- Information given:

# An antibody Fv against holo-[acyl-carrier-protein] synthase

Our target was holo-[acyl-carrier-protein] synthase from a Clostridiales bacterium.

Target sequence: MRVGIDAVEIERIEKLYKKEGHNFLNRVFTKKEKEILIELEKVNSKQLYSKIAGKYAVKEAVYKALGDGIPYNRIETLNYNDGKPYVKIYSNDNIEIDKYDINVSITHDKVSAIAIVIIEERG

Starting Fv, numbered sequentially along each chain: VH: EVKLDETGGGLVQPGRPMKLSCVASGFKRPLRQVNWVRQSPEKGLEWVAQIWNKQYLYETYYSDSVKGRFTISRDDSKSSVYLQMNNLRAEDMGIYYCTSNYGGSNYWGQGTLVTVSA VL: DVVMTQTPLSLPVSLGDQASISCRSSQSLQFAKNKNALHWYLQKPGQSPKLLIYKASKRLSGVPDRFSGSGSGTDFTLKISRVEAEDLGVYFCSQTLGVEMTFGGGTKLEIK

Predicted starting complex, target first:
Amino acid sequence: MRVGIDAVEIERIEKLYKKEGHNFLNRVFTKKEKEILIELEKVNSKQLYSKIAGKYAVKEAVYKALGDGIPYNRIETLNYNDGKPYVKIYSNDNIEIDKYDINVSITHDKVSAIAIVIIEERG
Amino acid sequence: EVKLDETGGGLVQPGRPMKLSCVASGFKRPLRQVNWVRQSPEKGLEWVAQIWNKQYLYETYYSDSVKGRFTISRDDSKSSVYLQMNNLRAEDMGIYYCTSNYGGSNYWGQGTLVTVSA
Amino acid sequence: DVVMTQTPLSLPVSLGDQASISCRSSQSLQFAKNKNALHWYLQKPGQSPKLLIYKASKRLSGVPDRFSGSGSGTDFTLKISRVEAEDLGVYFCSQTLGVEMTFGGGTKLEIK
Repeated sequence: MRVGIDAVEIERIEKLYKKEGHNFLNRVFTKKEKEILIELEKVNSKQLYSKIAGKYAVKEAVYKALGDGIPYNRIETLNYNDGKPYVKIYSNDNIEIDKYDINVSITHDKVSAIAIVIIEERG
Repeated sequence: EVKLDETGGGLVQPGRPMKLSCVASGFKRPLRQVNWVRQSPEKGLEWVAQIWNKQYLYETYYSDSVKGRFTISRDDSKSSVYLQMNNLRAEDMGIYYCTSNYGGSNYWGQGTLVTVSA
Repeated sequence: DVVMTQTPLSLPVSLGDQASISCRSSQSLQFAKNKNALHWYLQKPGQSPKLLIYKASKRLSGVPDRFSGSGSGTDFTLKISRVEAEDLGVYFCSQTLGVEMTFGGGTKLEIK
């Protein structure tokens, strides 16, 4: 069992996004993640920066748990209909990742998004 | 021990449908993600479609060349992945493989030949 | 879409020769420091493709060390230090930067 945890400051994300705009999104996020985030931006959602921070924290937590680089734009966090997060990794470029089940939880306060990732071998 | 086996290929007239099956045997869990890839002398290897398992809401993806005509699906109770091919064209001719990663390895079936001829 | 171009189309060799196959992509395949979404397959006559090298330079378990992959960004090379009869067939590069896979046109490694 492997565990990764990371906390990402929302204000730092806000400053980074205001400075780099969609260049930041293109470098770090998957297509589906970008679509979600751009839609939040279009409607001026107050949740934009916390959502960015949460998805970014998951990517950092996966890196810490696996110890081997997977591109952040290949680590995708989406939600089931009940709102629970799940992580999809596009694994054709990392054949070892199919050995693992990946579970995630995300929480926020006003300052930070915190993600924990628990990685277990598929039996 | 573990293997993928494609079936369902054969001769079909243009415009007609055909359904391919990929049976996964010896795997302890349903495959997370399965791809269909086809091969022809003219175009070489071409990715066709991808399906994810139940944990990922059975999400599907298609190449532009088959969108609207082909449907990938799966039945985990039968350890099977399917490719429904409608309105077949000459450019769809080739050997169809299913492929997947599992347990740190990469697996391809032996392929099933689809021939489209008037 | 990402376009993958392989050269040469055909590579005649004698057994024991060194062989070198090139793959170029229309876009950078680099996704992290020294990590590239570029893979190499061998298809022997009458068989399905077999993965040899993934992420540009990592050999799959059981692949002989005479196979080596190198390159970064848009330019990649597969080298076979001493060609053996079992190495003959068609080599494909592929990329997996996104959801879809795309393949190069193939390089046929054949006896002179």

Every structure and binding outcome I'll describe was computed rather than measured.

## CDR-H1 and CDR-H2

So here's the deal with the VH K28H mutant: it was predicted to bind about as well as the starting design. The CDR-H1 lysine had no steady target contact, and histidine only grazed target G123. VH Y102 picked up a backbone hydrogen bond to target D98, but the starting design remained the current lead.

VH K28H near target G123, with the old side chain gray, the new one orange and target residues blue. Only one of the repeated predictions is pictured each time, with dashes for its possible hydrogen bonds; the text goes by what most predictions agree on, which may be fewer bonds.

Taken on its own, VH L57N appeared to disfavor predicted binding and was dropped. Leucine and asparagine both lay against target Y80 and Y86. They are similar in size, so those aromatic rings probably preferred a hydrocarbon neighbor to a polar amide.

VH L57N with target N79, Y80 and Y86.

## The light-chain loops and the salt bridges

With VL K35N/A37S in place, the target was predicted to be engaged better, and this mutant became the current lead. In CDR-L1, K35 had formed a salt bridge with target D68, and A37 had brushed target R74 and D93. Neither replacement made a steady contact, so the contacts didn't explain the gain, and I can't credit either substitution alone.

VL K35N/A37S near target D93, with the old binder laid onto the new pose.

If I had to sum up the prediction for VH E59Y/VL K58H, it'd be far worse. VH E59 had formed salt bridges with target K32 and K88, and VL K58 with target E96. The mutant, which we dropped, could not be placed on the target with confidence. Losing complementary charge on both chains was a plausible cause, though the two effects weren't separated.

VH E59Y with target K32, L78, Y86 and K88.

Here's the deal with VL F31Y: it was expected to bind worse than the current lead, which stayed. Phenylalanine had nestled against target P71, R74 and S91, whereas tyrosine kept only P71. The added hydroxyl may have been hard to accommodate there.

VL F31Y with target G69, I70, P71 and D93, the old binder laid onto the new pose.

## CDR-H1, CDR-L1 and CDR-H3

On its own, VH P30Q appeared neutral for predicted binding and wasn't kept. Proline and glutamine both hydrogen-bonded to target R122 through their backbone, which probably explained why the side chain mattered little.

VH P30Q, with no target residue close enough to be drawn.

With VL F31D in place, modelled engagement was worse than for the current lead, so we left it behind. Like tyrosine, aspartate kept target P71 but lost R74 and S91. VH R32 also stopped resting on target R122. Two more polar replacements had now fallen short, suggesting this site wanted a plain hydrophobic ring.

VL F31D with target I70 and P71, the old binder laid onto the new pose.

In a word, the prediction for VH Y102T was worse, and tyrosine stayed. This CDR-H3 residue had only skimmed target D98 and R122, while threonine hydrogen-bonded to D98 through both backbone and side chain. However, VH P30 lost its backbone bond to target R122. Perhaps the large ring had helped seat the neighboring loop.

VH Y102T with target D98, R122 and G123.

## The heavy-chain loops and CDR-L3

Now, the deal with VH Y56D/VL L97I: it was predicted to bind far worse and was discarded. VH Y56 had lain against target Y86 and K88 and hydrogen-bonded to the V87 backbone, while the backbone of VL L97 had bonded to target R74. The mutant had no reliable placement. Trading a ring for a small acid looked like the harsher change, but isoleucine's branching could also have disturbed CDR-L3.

- Work required: The complete listing is needed again, with each line reproduced exactly.

- Solution:
# An antibody Fv against holo-[acyl-carrier-protein] synthase

Our target was holo-[acyl-carrier-protein] synthase from a Clostridiales bacterium.

Target sequence: MRVGIDAVEIERIEKLYKKEGHNFLNRVFTKKEKEILIELEKVNSKQLYSKIAGKYAVKEAVYKALGDGIPYNRIETLNYNDGKPYVKIYSNDNIEIDKYDINVSITHDKVSAIAIVIIEERG

Starting Fv, numbered sequentially along each chain: VH: EVKLDETGGGLVQPGRPMKLSCVASGFKRPLRQVNWVRQSPEKGLEWVAQIWNKQYLYETYYSDSVKGRFTISRDDSKSSVYLQMNNLRAEDMGIYYCTSNYGGSNYWGQGTLVTVSA VL: DVVMTQTPLSLPVSLGDQASISCRSSQSLQFAKNKNALHWYLQKPGQSPKLLIYKASKRLSGVPDRFSGSGSGTDFTLKISRVEAEDLGVYFCSQTLGVEMTFGGGTKLEIK

Predicted starting complex, target first:
Amino acid sequence: MRVGIDAVEIERIEKLYKKEGHNFLNRVFTKKEKEILIELEKVNSKQLYSKIAGKYAVKEAVYKALGDGIPYNRIETLNYNDGKPYVKIYSNDNIEIDKYDINVSITHDKVSAIAIVIIEERG
Amino acid sequence: EVKLDETGGGLVQPGRPMKLSCVASGFKRPLRQVNWVRQSPEKGLEWVAQIWNKQYLYETYYSDSVKGRFTISRDDSKSSVYLQMNNLRAEDMGIYYCTSNYGGSNYWGQGTLVTVSA
Amino acid sequence: DVVMTQTPLSLPVSLGDQASISCRSSQSLQFAKNKNALHWYLQKPGQSPKLLIYKASKRLSGVPDRFSGSGSGTDFTLKISRVEAEDLGVYFCSQTLGVEMTFGGGTKLEIK
Repeated sequence: MRVGIDAVEIERIEKLYKKEGHNFLNRVFTKKEKEILIELEKVNSKQLYSKIAGKYAVKEAVYKALGDGIPYNRIETLNYNDGKPYVKIYSNDNIEIDKYDINVSITHDKVSAIAIVIIEERG
Repeated sequence: EVKLDETGGGLVQPGRPMKLSCVASGFKRPLRQVNWVRQSPEKGLEWVAQIWNKQYLYETYYSDSVKGRFTISRDDSKSSVYLQMNNLRAEDMGIYYCTSNYGGSNYWGQGTLVTVSA
Repeated sequence: DVVMTQTPLSLPVSLGDQASISCRSSQSLQFAKNKNALHWYLQKPGQSPKLLIYKASKRLSGVPDRFSGSGSGTDFTLKISRVEAEDLGVYFCSQTLGVEMTFGGGTKLEIK
């Protein structure tokens, strides 16, 4: 069992996004993640920066748990209909990742998004 | 021990449908993600479609060349992945493989030949 | 879409020769420091493709060390230090930067 945890400051994300705009999104996020985030931006959602921070924290937590680089734009966090997060990794470029089940939880306060990732071998 | 086996290929007239099956045997869990890839002398290897398992809401993806005509699906109770091919064209001719990663390895079936001829 | 171009189309060799196959992509395949979404397959006559090298330079378990992959960004090379009869067939590069896979046109490694 492997565990990764990371906390990402929302204000730092806000400053980074205001400075780099969609260049930041293109470098770090998957297509589906970008679509979600751009839609939040279009409607001026107050949740934009916390959502960015949460998805970014998951990517950092996966890196810490696996110890081997997977591109952040290949680590995708989406939600089931009940709102629970799940992580999809596009694994054709990392054949070892199919050995693992990946579970995630995300929480926020006003300052930070915190993600924990628990990685277990598929039996 | 573990293997993928494609079936369902054969001769079909243009415009007609055909359904391919990929049976996964010896795997302890349903495959997370399965791809269909086809091969022809003219175009070489071409990715066709991808399906994810139940944990990922059975999400599907298609190449532009088959969108609207082909449907990938799966039945985990039968350890099977399917490719429904409608309105077949000459450019769809080739050997169809299913492929997947599992347990740190990469697996391809032996392929099933689809021939489209008037 | 990402376009993958392989050269040469055909590579005649004698057994024991060194062989070198090139793959170029229309876009950078680099996704992290020294990590590239570029893979190499061998298809022997009458068989399905077999993965040899993934992420540009990592050999799959059981692949002989005479196979080596190198390159970064848009330019990649597969080298076979001493060609053996079992190495003959068609080599494909592929990329997996996104959801879809795309393949190069193939390089046929054949006896002179």

Every structure and binding outcome I'll describe was computed rather than measured.

## CDR-H1 and CDR-H2

So here's the deal with the VH K28H mutant: it was predicted to bind about as well as the starting design. The CDR-H1 lysine had no steady target contact, and histidine only grazed target G123. VH Y102 picked up a backbone hydrogen bond to target D98, but the starting design remained the current lead.

VH K28H near target G123, with the old side chain gray, the new one orange and target residues blue. Only one of the repeated predictions is pictured each time, with dashes for its possible hydrogen bonds; the text goes by what most predictions agree on, which may be fewer bonds.

Taken on its own, VH L57N appeared to disfavor predicted binding and was dropped. Leucine and asparagine both lay against target Y80 and Y86. They are similar in size, so those aromatic rings probably preferred a hydrocarbon neighbor to a polar amide.

VH L57N with target N79, Y80 and Y86.

## The light-chain loops and the salt bridges

With VL K35N/A37S in place, the target was predicted to be engaged better, and this mutant became the current lead. In CDR-L1, K35 had formed a salt bridge with target D68, and A37 had brushed target R74 and D93. Neither replacement made a steady contact, so the contacts didn't explain the gain, and I can't credit either substitution alone.

VL K35N/A37S near target D93, with the old binder laid onto the new pose.

If I had to sum up the prediction for VH E59Y/VL K58H, it'd be far worse. VH E59 had formed salt bridges with target K32 and K88, and VL K58 with target E96. The mutant, which we dropped, could not be placed on the target with confidence. Losing complementary charge on both chains was a plausible cause, though the two effects weren't separated.

VH E59Y with target K32, L78, Y86 and K88.

Here's the deal with VL F31Y: it was expected to bind worse than the current lead, which stayed. Phenylalanine had nestled against target P71, R74 and S91, whereas tyrosine kept only P71. The added hydroxyl may have been hard to accommodate there.

VL F31Y with target G69, I70, P71 and D93, the old binder laid onto the new pose.

## CDR-H1, CDR-L1 and CDR-H3

On its own, VH P30Q appeared neutral for predicted binding and wasn't kept. Proline and glutamine both hydrogen-bonded to target R122 through their backbone, which probably explained why the side chain mattered little.

VH P30Q, with no target residue close enough to be drawn.

With VL F31D in place, modelled engagement was worse than for the current lead, so we left it behind. Like tyrosine, aspartate kept target P71 but lost R74 and S91. VH R32 also stopped resting on target R122. Two more polar replacements had now fallen short, suggesting this site wanted a plain hydrophobic ring.

VL F31D with target I70 and P71, the old binder laid onto the new pose.

In a word, the prediction for VH Y102T was worse, and tyrosine stayed. This CDR-H3 residue had only skimmed target D98 and R122, while threonine hydrogen-bonded to D98 through both backbone and side chain. However, VH P30 lost its backbone bond to target R122. Perhaps the large ring had helped seat the neighboring loop.

VH Y102T with target D98, R122 and G123.

## The heavy-chain loops and CDR-L3

Now, the deal with VH Y56D/VL L97I: it was predicted to bind far worse and was discarded. VH Y56 had lain against target Y86 and K88 and hydrogen-bonded to the V87 backbone, while the backbone of VL L97 had bonded to target R74. The mutant had no reliable placement. Trading a ring for a small acid looked like the harsher change, but isoleucine's branching could also have disturbed CDR-L3.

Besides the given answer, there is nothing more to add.